Regional consequences have also accompanied the geopolitical shift of Sahelian countries. In 2023, Burkina Faso, Mali and Niger formed the Alliance of Sahelian States (AES), agreeing on mutual defense commitments, when Nigerian president Bola Tinubu suggested a military intervention to reverse the coup in Niger. In January 2025, they took a step further and broke their ties with the Economic Community of West African States (ECOWAS). While the AES juntas have maintained some regional programs like freedom of movement and the Franc CFA monetary union, other cooperation mechanisms with ECOWAS have been interrupted, including security and counter-terrorism.

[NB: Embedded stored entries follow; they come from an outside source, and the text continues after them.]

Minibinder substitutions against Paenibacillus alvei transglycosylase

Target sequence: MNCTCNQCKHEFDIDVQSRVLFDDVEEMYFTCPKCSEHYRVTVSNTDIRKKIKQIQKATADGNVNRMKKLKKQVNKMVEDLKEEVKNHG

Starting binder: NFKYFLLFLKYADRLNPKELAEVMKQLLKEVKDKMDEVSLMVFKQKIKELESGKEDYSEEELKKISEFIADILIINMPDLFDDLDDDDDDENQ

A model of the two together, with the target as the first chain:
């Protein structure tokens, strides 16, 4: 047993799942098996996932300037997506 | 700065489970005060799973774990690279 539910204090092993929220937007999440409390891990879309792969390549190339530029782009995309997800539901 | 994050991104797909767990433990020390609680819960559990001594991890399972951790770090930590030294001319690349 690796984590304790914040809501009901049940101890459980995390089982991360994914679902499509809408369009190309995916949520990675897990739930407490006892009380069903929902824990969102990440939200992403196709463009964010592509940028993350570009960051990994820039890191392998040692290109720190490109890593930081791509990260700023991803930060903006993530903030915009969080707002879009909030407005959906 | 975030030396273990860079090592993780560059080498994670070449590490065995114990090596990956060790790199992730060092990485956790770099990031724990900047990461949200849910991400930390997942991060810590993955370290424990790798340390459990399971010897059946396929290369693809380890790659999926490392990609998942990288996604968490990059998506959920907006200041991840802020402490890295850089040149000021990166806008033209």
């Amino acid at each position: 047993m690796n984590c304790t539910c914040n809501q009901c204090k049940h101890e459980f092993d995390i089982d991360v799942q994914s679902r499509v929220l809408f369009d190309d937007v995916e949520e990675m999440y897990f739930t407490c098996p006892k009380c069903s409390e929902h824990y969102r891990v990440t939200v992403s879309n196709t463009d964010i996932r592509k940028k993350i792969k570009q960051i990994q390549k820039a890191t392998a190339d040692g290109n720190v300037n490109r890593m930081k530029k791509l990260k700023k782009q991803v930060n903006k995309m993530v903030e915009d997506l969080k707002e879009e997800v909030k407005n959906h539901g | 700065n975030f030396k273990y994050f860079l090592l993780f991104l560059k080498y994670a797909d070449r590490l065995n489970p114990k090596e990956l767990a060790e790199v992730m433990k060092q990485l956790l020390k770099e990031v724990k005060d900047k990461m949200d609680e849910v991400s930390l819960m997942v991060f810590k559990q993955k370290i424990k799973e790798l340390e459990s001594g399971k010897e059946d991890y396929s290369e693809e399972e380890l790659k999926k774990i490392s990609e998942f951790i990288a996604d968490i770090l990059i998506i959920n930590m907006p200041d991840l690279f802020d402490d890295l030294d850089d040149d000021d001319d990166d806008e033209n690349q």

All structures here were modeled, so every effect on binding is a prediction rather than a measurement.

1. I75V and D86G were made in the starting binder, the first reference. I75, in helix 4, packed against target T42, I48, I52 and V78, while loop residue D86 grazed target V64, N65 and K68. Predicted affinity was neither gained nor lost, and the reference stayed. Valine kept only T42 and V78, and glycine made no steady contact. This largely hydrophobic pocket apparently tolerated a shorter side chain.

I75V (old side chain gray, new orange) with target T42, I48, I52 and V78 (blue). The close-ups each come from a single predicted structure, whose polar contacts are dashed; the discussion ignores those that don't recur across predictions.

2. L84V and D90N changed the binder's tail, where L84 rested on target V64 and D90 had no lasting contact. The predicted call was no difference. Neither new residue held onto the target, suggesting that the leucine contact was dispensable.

Strained security cooperation between AES and ECOWAS is creating room for JNIM to penetrate in West Africa’s coastal states. More worryingly, cross-border attacks into Benin, Togo, Ghana and, to a lesser extent, Cote d’Ivoire have gradually increased in strength and frequency. Since the beginning of year, the Beninese army has suffered more casualties than in the entire year of 2024. Should instability spread across coastal states, the scale of human suffering and displacement could be unprecedented. Moreover, key European security, economic and energy interests would be jeopardized by such an escalation. Lastly, tensions between Bamako and Algiers spiked in April, after the downing of a Malian drone by Algeria’s air defenses, which maintains ties with Tuareg groups living along their shared border. The incident signals that Sahel’s northern borderlands are also exposed to more instability following coups.

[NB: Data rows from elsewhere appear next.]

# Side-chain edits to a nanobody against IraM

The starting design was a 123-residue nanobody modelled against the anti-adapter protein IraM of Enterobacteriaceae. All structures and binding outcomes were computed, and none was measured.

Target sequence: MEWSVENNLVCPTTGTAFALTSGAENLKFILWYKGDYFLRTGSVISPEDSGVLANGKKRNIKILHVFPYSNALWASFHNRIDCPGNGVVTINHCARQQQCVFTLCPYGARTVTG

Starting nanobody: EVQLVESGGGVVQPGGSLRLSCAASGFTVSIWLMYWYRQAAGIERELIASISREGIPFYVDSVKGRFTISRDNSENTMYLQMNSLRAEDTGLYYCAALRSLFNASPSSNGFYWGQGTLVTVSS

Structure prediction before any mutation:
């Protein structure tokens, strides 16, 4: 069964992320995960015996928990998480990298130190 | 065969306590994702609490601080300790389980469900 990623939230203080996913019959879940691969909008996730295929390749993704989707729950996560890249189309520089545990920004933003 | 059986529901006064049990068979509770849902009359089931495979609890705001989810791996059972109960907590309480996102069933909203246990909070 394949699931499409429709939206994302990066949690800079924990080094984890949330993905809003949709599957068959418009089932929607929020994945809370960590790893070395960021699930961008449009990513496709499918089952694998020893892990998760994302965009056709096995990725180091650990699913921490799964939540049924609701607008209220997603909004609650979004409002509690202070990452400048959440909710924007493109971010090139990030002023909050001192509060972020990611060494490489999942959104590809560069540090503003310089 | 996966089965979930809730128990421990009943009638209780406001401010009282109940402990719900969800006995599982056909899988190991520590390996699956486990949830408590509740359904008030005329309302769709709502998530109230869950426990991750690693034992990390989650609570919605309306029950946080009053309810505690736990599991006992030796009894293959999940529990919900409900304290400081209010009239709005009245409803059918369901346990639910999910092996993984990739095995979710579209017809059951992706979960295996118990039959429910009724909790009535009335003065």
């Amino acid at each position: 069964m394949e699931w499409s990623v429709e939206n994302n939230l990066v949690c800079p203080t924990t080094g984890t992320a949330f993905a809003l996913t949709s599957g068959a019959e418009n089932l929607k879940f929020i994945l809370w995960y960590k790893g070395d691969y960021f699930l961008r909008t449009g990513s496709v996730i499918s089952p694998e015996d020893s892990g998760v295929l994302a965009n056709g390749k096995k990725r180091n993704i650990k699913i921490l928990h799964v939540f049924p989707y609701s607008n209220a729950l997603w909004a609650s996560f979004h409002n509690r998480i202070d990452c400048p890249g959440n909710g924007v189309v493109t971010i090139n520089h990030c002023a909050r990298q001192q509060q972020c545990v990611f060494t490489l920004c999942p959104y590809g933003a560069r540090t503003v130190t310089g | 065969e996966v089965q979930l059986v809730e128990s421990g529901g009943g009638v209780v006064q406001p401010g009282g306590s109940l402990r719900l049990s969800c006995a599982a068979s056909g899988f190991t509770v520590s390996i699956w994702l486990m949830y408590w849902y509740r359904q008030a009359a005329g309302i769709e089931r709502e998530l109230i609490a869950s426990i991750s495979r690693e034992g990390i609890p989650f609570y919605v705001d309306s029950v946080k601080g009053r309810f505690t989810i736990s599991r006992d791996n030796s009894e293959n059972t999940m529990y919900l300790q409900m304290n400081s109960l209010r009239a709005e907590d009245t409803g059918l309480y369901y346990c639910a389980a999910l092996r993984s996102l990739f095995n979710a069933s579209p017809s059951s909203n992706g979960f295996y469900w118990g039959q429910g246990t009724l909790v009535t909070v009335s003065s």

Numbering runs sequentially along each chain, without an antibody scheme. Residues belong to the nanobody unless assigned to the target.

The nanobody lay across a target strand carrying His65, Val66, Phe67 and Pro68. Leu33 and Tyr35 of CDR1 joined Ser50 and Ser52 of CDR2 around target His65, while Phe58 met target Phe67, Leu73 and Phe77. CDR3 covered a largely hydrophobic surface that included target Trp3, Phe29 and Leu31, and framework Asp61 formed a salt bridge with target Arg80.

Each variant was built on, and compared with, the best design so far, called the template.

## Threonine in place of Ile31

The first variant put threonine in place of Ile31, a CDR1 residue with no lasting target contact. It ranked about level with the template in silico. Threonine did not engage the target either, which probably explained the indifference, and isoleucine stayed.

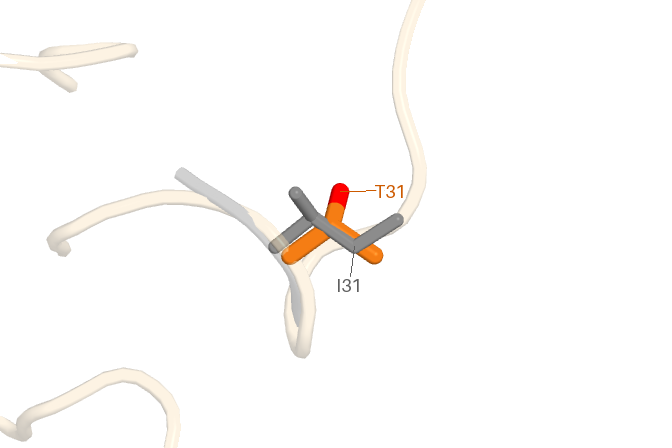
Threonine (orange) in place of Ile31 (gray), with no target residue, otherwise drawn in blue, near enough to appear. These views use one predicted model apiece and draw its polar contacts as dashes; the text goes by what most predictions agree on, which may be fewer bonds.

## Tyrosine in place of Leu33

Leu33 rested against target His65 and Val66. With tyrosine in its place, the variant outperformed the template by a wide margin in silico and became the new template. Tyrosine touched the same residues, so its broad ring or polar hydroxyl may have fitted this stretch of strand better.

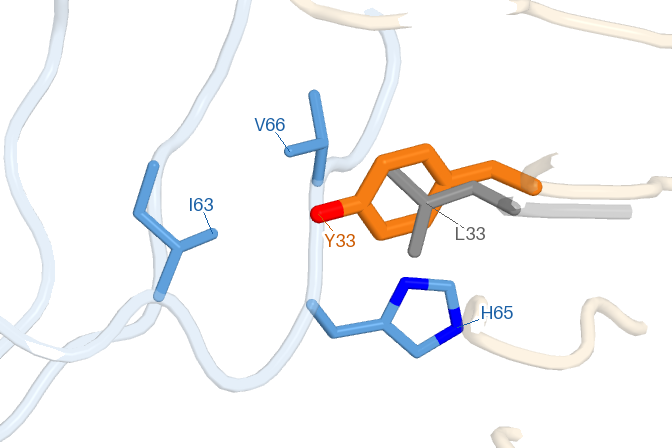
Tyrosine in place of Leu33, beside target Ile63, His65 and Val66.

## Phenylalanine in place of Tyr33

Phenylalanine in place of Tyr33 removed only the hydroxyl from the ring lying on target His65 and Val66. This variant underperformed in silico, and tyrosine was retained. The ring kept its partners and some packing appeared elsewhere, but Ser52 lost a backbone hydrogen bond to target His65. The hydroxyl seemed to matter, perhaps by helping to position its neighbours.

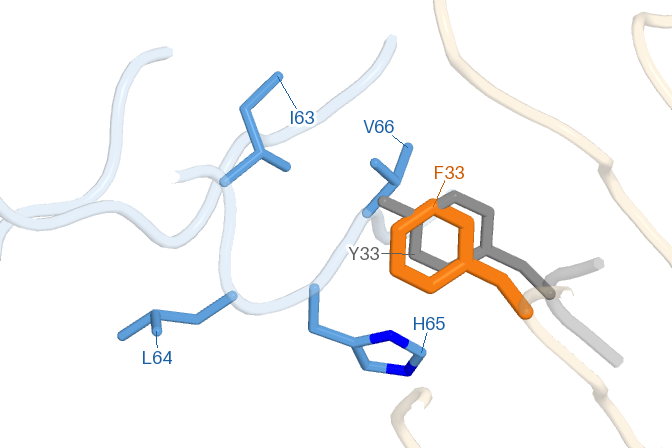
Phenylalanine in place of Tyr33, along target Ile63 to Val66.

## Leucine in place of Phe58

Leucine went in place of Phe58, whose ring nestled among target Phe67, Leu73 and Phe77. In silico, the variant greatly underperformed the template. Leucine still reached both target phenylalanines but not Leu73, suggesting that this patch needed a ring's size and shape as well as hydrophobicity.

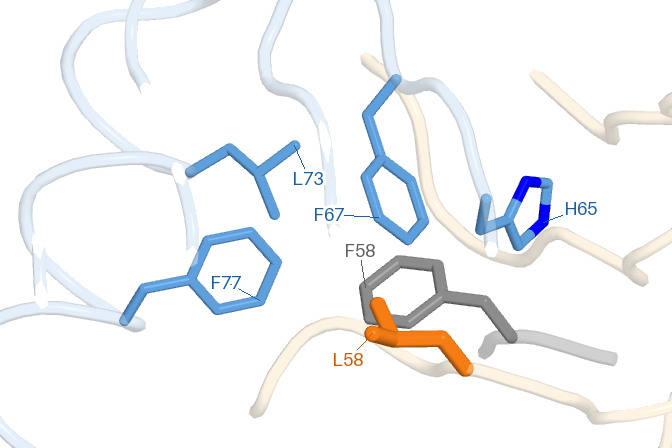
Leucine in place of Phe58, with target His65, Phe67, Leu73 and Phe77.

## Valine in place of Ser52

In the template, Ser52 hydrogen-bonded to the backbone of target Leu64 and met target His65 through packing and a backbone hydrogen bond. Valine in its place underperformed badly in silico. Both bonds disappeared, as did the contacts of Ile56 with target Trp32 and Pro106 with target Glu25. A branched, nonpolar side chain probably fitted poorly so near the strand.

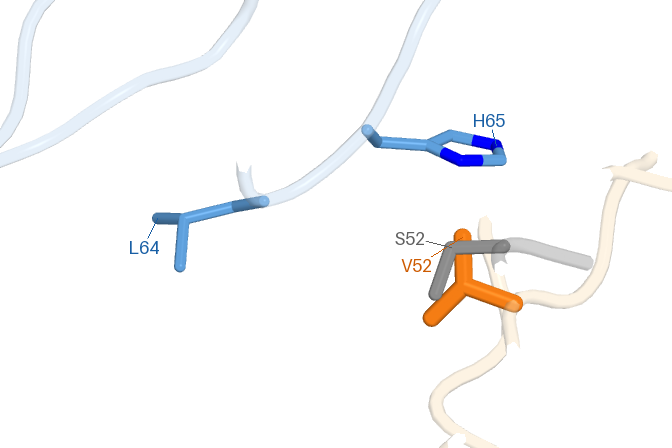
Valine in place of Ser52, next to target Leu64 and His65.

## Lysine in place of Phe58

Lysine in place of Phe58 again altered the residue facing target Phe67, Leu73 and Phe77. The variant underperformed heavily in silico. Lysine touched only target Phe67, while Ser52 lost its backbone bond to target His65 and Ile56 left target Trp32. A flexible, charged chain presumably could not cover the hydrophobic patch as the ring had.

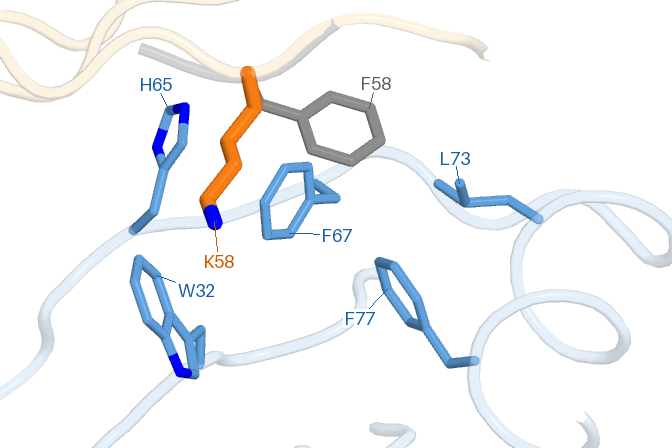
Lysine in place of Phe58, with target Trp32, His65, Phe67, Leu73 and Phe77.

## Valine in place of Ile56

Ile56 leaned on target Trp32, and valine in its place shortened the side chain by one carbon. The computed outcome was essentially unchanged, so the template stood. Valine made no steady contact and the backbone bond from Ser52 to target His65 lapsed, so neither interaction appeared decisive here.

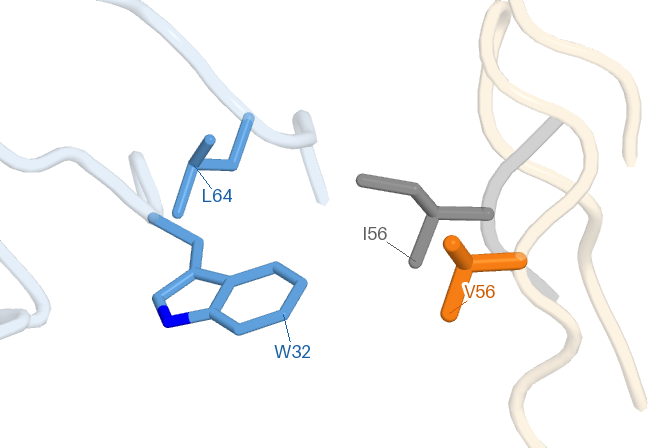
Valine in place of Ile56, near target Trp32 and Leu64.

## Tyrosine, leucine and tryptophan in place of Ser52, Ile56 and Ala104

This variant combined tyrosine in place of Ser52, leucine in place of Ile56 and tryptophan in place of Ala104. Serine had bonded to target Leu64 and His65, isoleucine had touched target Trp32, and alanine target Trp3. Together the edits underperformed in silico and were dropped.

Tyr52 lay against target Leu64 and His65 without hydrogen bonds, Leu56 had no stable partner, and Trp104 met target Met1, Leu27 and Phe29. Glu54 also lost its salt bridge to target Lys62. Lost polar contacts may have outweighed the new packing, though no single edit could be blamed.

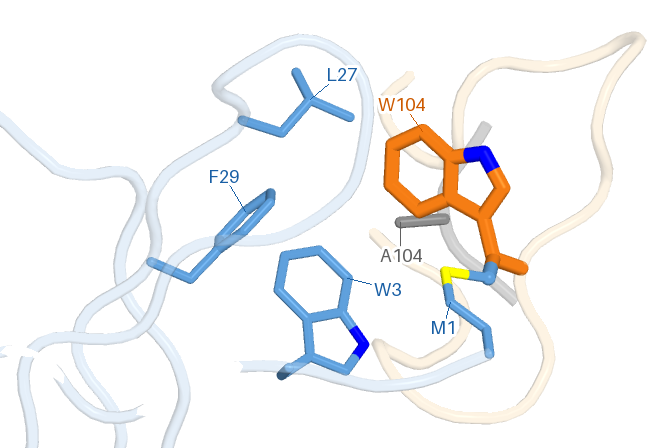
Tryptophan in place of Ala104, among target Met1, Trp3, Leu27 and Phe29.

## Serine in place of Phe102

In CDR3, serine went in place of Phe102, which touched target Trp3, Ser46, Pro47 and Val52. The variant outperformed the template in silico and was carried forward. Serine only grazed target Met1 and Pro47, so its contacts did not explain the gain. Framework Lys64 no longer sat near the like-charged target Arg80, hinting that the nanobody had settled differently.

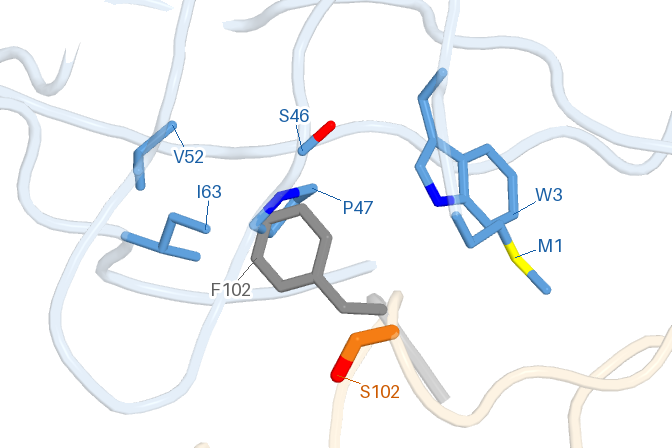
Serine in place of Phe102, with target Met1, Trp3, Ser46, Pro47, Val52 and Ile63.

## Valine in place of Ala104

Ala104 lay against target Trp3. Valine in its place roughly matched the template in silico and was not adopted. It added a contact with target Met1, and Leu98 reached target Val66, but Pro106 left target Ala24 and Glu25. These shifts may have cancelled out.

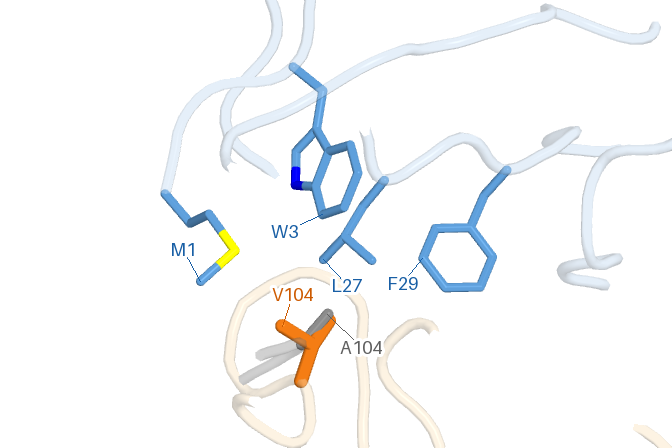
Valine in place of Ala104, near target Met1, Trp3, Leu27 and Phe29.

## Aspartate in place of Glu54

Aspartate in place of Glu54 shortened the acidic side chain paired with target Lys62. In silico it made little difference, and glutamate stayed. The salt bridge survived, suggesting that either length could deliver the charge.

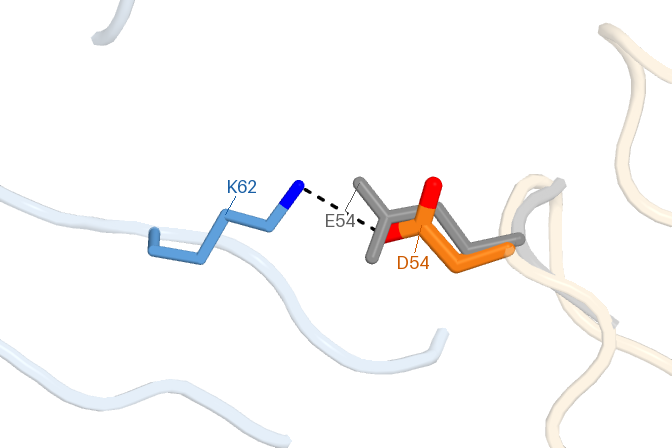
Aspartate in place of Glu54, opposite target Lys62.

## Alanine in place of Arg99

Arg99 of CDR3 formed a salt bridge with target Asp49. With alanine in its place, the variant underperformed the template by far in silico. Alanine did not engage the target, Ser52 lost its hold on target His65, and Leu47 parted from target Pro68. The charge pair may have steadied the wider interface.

Europe’s strategic dilemma
Sahel’s spiraling security crisis and hostile geopolitical shift place Europe in a conundrum. The EU and its member states had been steadfast—though largely ineffective—supporters of local governments before coups turned Burkina Faso, Mali and Niger against them. The security, humanitarian and migration concerns that led European countries to intervene in the first place are still there and have only worsened. Yet, juntas have allowed Russia to establish a stable foothold along Europe’s southern neighborhood and cut virtually all cooperation programs with European countries. Italy’s support mission to Niger (MISIN) is among the few notable exceptions.